SO 36 – Kreuzberger Kulturinstitution gerettet

DS/1751/III

Mündliche Anfrage

Ich frage das Bezirksamt:

1. Die Klubbetreiber der Kreuzberger Kulturinstitution SO 36 haben eine Mietvertragsverlängerung erhalten. Inwieweit war das Bezirksamt an den Verhandlungen zwischen Vermietern und dem Trägerverein Sub Opus beteiligt?

2. In der Vergangenheit gab es Probleme mit dem Lärmschutz. Inwieweit sind die inzwischen gelöst?

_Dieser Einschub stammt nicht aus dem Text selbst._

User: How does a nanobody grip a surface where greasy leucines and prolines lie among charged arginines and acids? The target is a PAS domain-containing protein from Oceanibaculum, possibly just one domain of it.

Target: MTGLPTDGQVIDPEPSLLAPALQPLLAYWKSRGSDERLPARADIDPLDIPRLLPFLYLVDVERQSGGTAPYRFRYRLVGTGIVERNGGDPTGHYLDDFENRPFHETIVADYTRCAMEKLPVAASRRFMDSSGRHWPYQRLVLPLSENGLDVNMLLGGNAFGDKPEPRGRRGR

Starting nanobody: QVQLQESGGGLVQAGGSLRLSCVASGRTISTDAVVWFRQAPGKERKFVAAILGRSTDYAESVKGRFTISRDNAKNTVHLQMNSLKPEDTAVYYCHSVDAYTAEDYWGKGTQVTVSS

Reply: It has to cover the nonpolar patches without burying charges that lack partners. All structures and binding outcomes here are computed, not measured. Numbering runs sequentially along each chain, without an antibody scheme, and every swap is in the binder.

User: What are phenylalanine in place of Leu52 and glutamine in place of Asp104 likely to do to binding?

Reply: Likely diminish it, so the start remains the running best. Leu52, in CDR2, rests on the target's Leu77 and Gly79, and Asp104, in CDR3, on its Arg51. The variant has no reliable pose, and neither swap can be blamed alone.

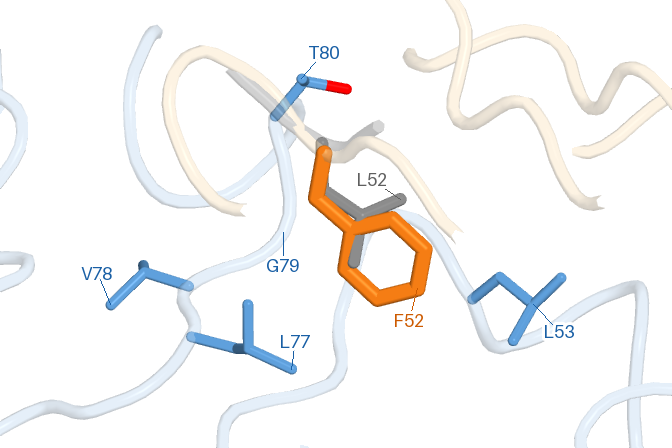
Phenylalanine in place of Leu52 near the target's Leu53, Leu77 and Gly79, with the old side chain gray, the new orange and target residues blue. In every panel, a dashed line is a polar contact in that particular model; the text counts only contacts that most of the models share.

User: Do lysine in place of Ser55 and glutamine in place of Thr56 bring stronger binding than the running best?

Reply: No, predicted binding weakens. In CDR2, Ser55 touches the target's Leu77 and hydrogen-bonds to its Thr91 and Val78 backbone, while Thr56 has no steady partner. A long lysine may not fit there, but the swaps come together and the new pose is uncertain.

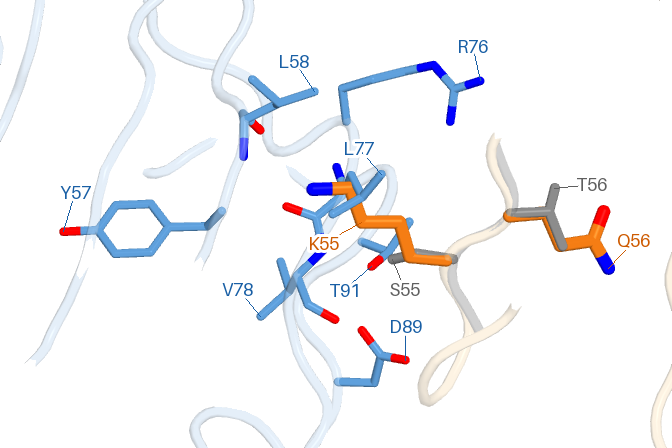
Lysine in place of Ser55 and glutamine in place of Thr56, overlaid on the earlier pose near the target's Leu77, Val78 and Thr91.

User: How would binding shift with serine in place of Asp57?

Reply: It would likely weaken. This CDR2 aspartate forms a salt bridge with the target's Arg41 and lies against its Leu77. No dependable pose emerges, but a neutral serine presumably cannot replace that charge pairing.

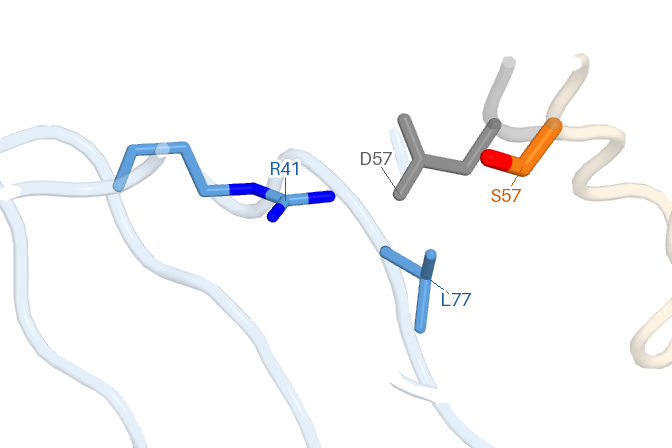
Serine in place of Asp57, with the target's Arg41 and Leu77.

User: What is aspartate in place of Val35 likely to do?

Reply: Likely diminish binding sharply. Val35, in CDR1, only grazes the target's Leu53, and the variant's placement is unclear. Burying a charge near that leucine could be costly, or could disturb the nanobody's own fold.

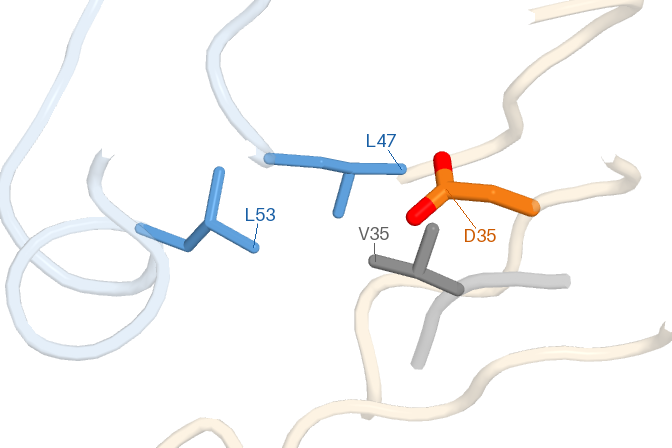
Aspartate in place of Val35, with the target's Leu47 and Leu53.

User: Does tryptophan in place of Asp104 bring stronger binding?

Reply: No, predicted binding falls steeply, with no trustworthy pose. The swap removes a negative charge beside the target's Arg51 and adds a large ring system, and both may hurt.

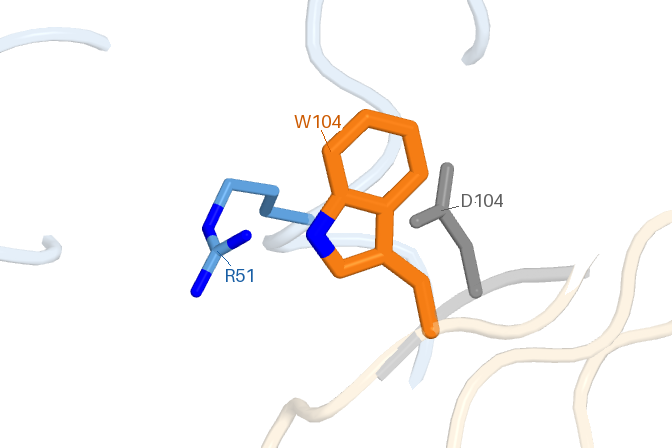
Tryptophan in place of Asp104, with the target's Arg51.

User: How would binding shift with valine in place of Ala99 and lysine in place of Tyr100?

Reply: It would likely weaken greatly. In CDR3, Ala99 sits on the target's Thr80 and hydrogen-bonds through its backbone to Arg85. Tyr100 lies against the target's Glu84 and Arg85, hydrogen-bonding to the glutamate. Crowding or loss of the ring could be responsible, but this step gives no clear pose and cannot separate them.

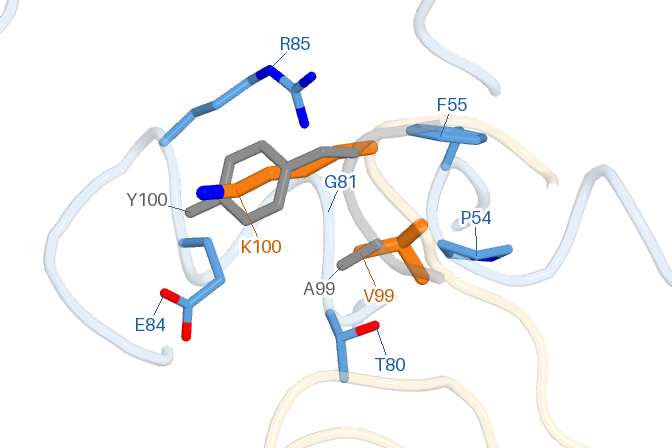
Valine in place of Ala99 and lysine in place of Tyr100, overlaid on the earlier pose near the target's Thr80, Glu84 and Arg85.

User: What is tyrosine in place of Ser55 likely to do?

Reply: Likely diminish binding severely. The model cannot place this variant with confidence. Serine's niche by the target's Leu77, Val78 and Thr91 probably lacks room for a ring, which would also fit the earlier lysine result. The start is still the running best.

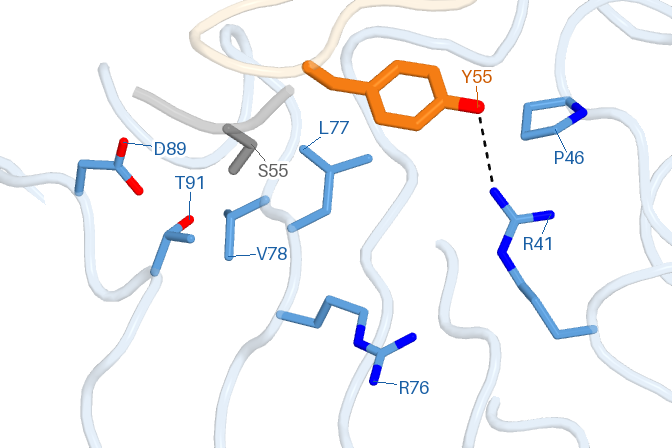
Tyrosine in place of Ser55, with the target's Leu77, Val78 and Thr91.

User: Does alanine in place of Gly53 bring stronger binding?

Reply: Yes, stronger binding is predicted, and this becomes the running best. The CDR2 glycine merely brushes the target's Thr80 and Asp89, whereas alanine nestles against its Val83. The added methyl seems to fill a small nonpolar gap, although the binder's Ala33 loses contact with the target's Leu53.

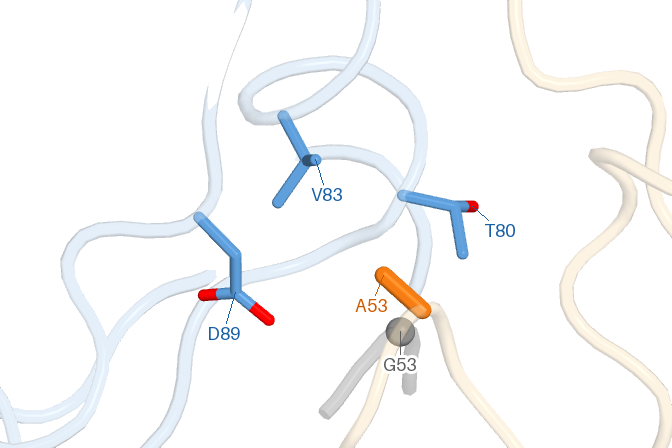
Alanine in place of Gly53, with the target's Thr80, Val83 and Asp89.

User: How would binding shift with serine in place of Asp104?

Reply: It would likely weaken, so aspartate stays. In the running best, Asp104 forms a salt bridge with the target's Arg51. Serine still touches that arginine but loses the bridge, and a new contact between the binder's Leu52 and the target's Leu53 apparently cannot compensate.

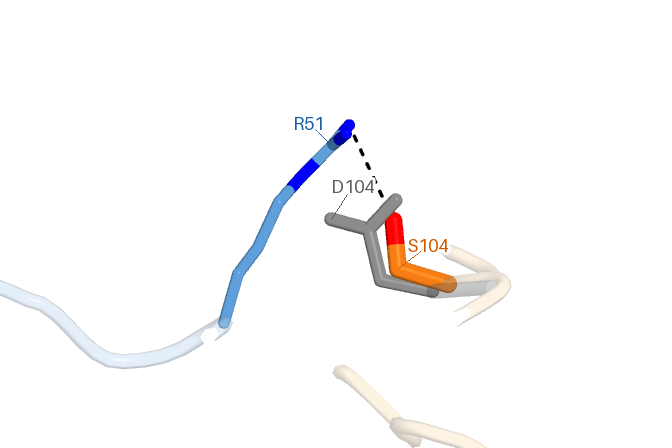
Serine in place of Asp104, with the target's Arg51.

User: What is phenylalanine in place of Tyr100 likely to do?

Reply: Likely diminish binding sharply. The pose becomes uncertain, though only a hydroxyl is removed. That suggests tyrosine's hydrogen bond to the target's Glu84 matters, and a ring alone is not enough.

3. Was bedeutet der Vertragsabschluss für den Bezirk?

Dr. Schulz:

Zu 1: Es hatte ja einen Wechsel gegeben bei der Hausverwaltung und mit dem Wechsel gab es dann auch einen, doch erheblichen Konflikt zwischen den Betreibern und der neuen Hausverwaltung und dieser Konflikt führte dazu, dass der Mietvertrag gekündigt wurde und zu diesem Punkt habe ich dann die beiden Vertragspartner oder noch Vertragspartner dann zu Gesprächen. Nach mehreren Verhandlungen ist es dann auch gelungen, beide Partner wieder zu einem gemeinsamen Gespräch zu einem neuen Vertrag zu bewegen. Das war nicht ganz einfach und das erkennt man schon daran, wielange das gedauert hat, dass dieser Vertrag überhaupt zustande gekommen ist.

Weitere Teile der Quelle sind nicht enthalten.